--- Records supplied ---
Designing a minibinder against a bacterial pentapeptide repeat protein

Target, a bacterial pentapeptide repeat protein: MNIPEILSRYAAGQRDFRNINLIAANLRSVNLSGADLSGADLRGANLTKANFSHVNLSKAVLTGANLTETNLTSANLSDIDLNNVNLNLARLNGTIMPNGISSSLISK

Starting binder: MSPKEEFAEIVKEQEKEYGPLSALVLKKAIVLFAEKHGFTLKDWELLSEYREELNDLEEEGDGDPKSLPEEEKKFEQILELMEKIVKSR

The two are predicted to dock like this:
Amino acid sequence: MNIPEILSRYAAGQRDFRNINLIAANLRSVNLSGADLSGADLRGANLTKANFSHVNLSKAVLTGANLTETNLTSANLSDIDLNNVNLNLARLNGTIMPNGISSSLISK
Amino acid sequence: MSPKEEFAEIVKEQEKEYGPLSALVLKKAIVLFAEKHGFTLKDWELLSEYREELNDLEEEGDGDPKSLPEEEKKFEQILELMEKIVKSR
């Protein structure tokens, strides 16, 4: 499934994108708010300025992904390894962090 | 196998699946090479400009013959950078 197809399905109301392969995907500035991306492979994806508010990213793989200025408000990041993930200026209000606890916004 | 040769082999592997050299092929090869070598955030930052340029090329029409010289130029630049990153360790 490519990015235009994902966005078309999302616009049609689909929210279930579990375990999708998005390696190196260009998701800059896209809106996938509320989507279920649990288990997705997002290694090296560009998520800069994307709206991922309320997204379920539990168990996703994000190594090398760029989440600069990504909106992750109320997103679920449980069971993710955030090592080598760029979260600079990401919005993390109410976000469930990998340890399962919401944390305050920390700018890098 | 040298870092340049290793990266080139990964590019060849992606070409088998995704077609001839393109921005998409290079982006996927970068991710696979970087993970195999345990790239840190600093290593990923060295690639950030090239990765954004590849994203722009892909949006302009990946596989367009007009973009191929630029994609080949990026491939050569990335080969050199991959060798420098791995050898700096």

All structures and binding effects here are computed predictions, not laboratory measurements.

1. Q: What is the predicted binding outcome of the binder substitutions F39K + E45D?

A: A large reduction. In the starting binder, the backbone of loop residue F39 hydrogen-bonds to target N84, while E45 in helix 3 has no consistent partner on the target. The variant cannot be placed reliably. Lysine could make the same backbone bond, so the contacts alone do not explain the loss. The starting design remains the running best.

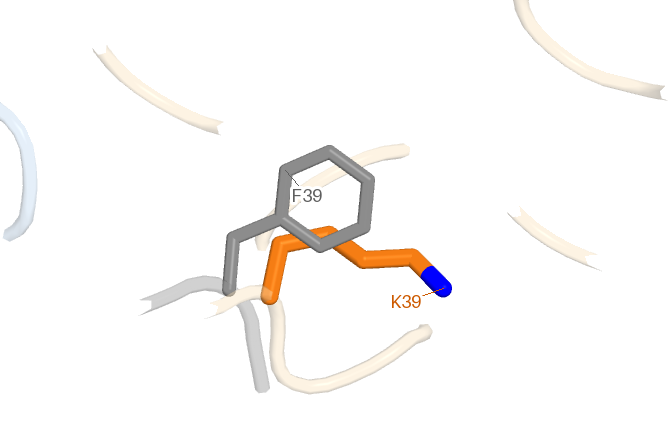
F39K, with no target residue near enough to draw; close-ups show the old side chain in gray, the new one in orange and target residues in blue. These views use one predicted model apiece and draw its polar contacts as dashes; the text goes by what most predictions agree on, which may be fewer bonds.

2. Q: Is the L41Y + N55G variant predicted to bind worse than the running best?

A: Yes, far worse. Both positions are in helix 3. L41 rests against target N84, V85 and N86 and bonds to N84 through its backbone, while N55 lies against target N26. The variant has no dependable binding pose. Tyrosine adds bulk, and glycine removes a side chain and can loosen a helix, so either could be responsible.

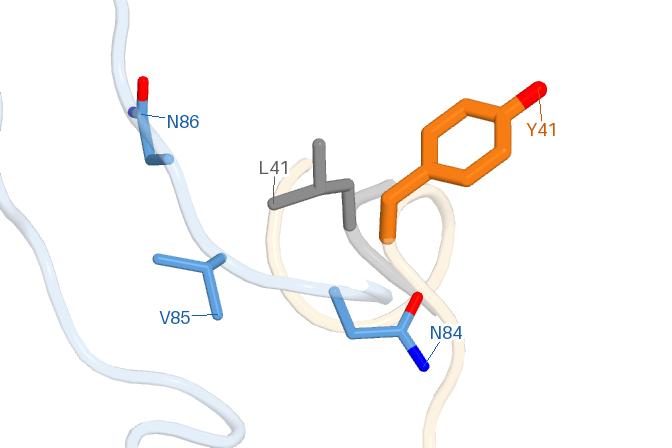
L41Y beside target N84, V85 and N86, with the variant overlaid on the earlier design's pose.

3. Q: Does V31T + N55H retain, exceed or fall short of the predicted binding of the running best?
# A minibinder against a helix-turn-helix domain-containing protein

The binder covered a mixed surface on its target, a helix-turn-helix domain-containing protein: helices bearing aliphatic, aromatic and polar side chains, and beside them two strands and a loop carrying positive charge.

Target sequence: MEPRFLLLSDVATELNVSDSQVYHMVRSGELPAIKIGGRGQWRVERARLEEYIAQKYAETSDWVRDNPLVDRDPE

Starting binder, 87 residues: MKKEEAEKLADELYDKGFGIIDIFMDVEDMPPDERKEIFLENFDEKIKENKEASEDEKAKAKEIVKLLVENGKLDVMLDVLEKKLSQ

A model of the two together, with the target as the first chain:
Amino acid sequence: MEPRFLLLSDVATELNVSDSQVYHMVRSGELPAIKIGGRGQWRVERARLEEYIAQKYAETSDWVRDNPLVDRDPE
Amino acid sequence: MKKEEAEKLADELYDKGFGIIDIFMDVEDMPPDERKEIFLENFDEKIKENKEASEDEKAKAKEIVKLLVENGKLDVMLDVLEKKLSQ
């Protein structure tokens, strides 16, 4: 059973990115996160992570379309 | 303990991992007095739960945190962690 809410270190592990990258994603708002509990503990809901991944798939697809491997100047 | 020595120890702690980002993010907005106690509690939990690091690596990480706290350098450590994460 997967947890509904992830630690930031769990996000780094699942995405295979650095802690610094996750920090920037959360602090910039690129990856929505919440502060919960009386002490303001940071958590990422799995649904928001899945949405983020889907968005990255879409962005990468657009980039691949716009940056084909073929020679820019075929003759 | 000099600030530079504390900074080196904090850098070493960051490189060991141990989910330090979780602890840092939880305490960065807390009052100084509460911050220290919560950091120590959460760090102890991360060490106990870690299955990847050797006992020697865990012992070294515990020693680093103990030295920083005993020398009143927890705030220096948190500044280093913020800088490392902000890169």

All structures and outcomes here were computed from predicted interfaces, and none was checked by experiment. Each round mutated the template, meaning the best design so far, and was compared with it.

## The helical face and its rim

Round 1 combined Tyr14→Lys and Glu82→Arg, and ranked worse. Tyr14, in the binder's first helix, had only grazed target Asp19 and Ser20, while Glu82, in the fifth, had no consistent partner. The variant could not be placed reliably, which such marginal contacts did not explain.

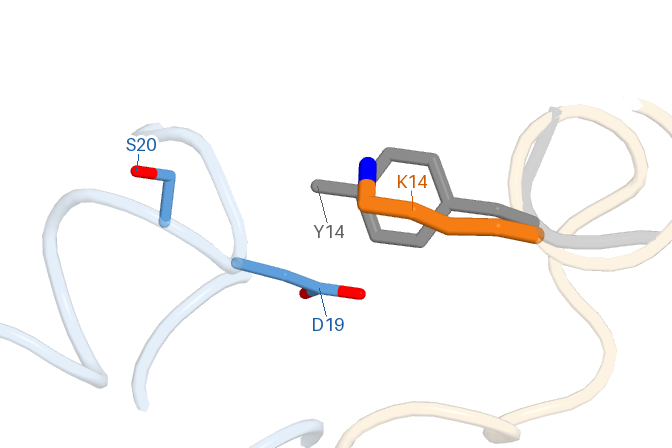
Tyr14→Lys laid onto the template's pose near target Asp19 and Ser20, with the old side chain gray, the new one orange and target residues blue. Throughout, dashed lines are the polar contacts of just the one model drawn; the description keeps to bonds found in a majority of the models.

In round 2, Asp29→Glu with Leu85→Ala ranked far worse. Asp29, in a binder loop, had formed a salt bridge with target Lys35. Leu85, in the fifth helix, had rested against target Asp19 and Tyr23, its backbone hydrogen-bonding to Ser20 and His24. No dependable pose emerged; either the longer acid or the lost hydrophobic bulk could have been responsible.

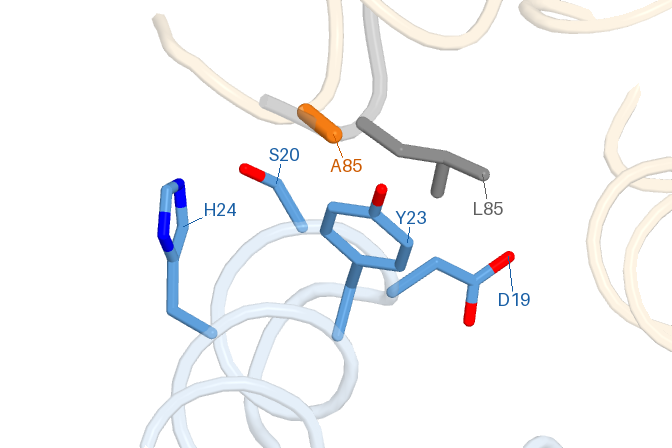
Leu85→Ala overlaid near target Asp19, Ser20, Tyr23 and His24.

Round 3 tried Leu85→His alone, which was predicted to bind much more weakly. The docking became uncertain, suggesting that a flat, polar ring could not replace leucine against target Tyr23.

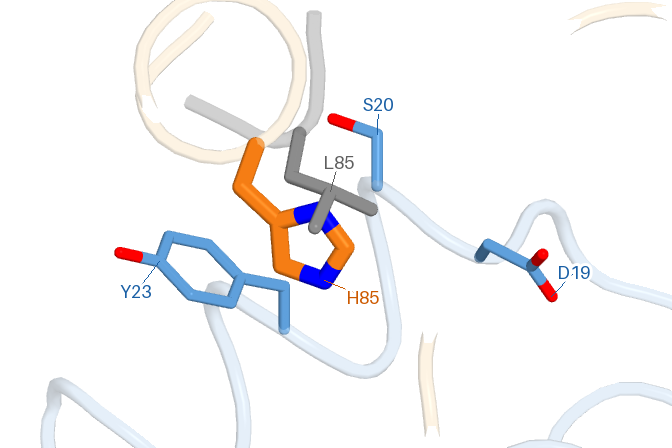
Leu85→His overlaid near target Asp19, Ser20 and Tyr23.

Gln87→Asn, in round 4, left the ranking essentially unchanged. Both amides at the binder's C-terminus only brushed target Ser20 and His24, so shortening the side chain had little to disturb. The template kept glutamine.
---
What the task asks: Would you retype the entries above in full, exactly as written, minus the pictures?

Answer:
Designing a minibinder against a bacterial pentapeptide repeat protein

Target, a bacterial pentapeptide repeat protein: MNIPEILSRYAAGQRDFRNINLIAANLRSVNLSGADLSGADLRGANLTKANFSHVNLSKAVLTGANLTETNLTSANLSDIDLNNVNLNLARLNGTIMPNGISSSLISK

Starting binder: MSPKEEFAEIVKEQEKEYGPLSALVLKKAIVLFAEKHGFTLKDWELLSEYREELNDLEEEGDGDPKSLPEEEKKFEQILELMEKIVKSR

The two are predicted to dock like this:
Amino acid sequence: MNIPEILSRYAAGQRDFRNINLIAANLRSVNLSGADLSGADLRGANLTKANFSHVNLSKAVLTGANLTETNLTSANLSDIDLNNVNLNLARLNGTIMPNGISSSLISK
Amino acid sequence: MSPKEEFAEIVKEQEKEYGPLSALVLKKAIVLFAEKHGFTLKDWELLSEYREELNDLEEEGDGDPKSLPEEEKKFEQILELMEKIVKSR
């Protein structure tokens, strides 16, 4: 499934994108708010300025992904390894962090 | 196998699946090479400009013959950078 197809399905109301392969995907500035991306492979994806508010990213793989200025408000990041993930200026209000606890916004 | 040769082999592997050299092929090869070598955030930052340029090329029409010289130029630049990153360790 490519990015235009994902966005078309999302616009049609689909929210279930579990375990999708998005390696190196260009998701800059896209809106996938509320989507279920649990288990997705997002290694090296560009998520800069994307709206991922309320997204379920539990168990996703994000190594090398760029989440600069990504909106992750109320997103679920449980069971993710955030090592080598760029979260600079990401919005993390109410976000469930990998340890399962919401944390305050920390700018890098 | 040298870092340049290793990266080139990964590019060849992606070409088998995704077609001839393109921005998409290079982006996927970068991710696979970087993970195999345990790239840190600093290593990923060295690639950030090239990765954004590849994203722009892909949006302009990946596989367009007009973009191929630029994609080949990026491939050569990335080969050199991959060798420098791995050898700096």

All structures and binding effects here are computed predictions, not laboratory measurements.

1. Q: What is the predicted binding outcome of the binder substitutions F39K + E45D?

A: A large reduction. In the starting binder, the backbone of loop residue F39 hydrogen-bonds to target N84, while E45 in helix 3 has no consistent partner on the target. The variant cannot be placed reliably. Lysine could make the same backbone bond, so the contacts alone do not explain the loss. The starting design remains the running best.

F39K, with no target residue near enough to draw; close-ups show the old side chain in gray, the new one in orange and target residues in blue. These views use one predicted model apiece and draw its polar contacts as dashes; the text goes by what most predictions agree on, which may be fewer bonds.

2. Q: Is the L41Y + N55G variant predicted to bind worse than the running best?

A: Yes, far worse. Both positions are in helix 3. L41 rests against target N84, V85 and N86 and bonds to N84 through its backbone, while N55 lies against target N26. The variant has no dependable binding pose. Tyrosine adds bulk, and glycine removes a side chain and can loosen a helix, so either could be responsible.

L41Y beside target N84, V85 and N86, with the variant overlaid on the earlier design's pose.

3. Q: Does V31T + N55H retain, exceed or fall short of the predicted binding of the running best?
# A minibinder against a helix-turn-helix domain-containing protein

The binder covered a mixed surface on its target, a helix-turn-helix domain-containing protein: helices bearing aliphatic, aromatic and polar side chains, and beside them two strands and a loop carrying positive charge.

Target sequence: MEPRFLLLSDVATELNVSDSQVYHMVRSGELPAIKIGGRGQWRVERARLEEYIAQKYAETSDWVRDNPLVDRDPE

Starting binder, 87 residues: MKKEEAEKLADELYDKGFGIIDIFMDVEDMPPDERKEIFLENFDEKIKENKEASEDEKAKAKEIVKLLVENGKLDVMLDVLEKKLSQ

A model of the two together, with the target as the first chain:
Amino acid sequence: MEPRFLLLSDVATELNVSDSQVYHMVRSGELPAIKIGGRGQWRVERARLEEYIAQKYAETSDWVRDNPLVDRDPE
Amino acid sequence: MKKEEAEKLADELYDKGFGIIDIFMDVEDMPPDERKEIFLENFDEKIKENKEASEDEKAKAKEIVKLLVENGKLDVMLDVLEKKLSQ
């Protein structure tokens, strides 16, 4: 059973990115996160992570379309 | 303990991992007095739960945190962690 809410270190592990990258994603708002509990503990809901991944798939697809491997100047 | 020595120890702690980002993010907005106690509690939990690091690596990480706290350098450590994460 997967947890509904992830630690930031769990996000780094699942995405295979650095802690610094996750920090920037959360602090910039690129990856929505919440502060919960009386002490303001940071958590990422799995649904928001899945949405983020889907968005990255879409962005990468657009980039691949716009940056084909073929020679820019075929003759 | 000099600030530079504390900074080196904090850098070493960051490189060991141990989910330090979780602890840092939880305490960065807390009052100084509460911050220290919560950091120590959460760090102890991360060490106990870690299955990847050797006992020697865990012992070294515990020693680093103990030295920083005993020398009143927890705030220096948190500044280093913020800088490392902000890169």

All structures and outcomes here were computed from predicted interfaces, and none was checked by experiment. Each round mutated the template, meaning the best design so far, and was compared with it.

## The helical face and its rim

Round 1 combined Tyr14→Lys and Glu82→Arg, and ranked worse. Tyr14, in the binder's first helix, had only grazed target Asp19 and Ser20, while Glu82, in the fifth, had no consistent partner. The variant could not be placed reliably, which such marginal contacts did not explain.

Tyr14→Lys laid onto the template's pose near target Asp19 and Ser20, with the old side chain gray, the new one orange and target residues blue. Throughout, dashed lines are the polar contacts of just the one model drawn; the description keeps to bonds found in a majority of the models.

In round 2, Asp29→Glu with Leu85→Ala ranked far worse. Asp29, in a binder loop, had formed a salt bridge with target Lys35. Leu85, in the fifth helix, had rested against target Asp19 and Tyr23, its backbone hydrogen-bonding to Ser20 and His24. No dependable pose emerged; either the longer acid or the lost hydrophobic bulk could have been responsible.

Leu85→Ala overlaid near target Asp19, Ser20, Tyr23 and His24.

Round 3 tried Leu85→His alone, which was predicted to bind much more weakly. The docking became uncertain, suggesting that a flat, polar ring could not replace leucine against target Tyr23.

Leu85→His overlaid near target Asp19, Ser20 and Tyr23.

Gln87→Asn, in round 4, left the ranking essentially unchanged. Both amides at the binder's C-terminus only brushed target Ser20 and His24, so shortening the side chain had little to disturb. The template kept glutamine.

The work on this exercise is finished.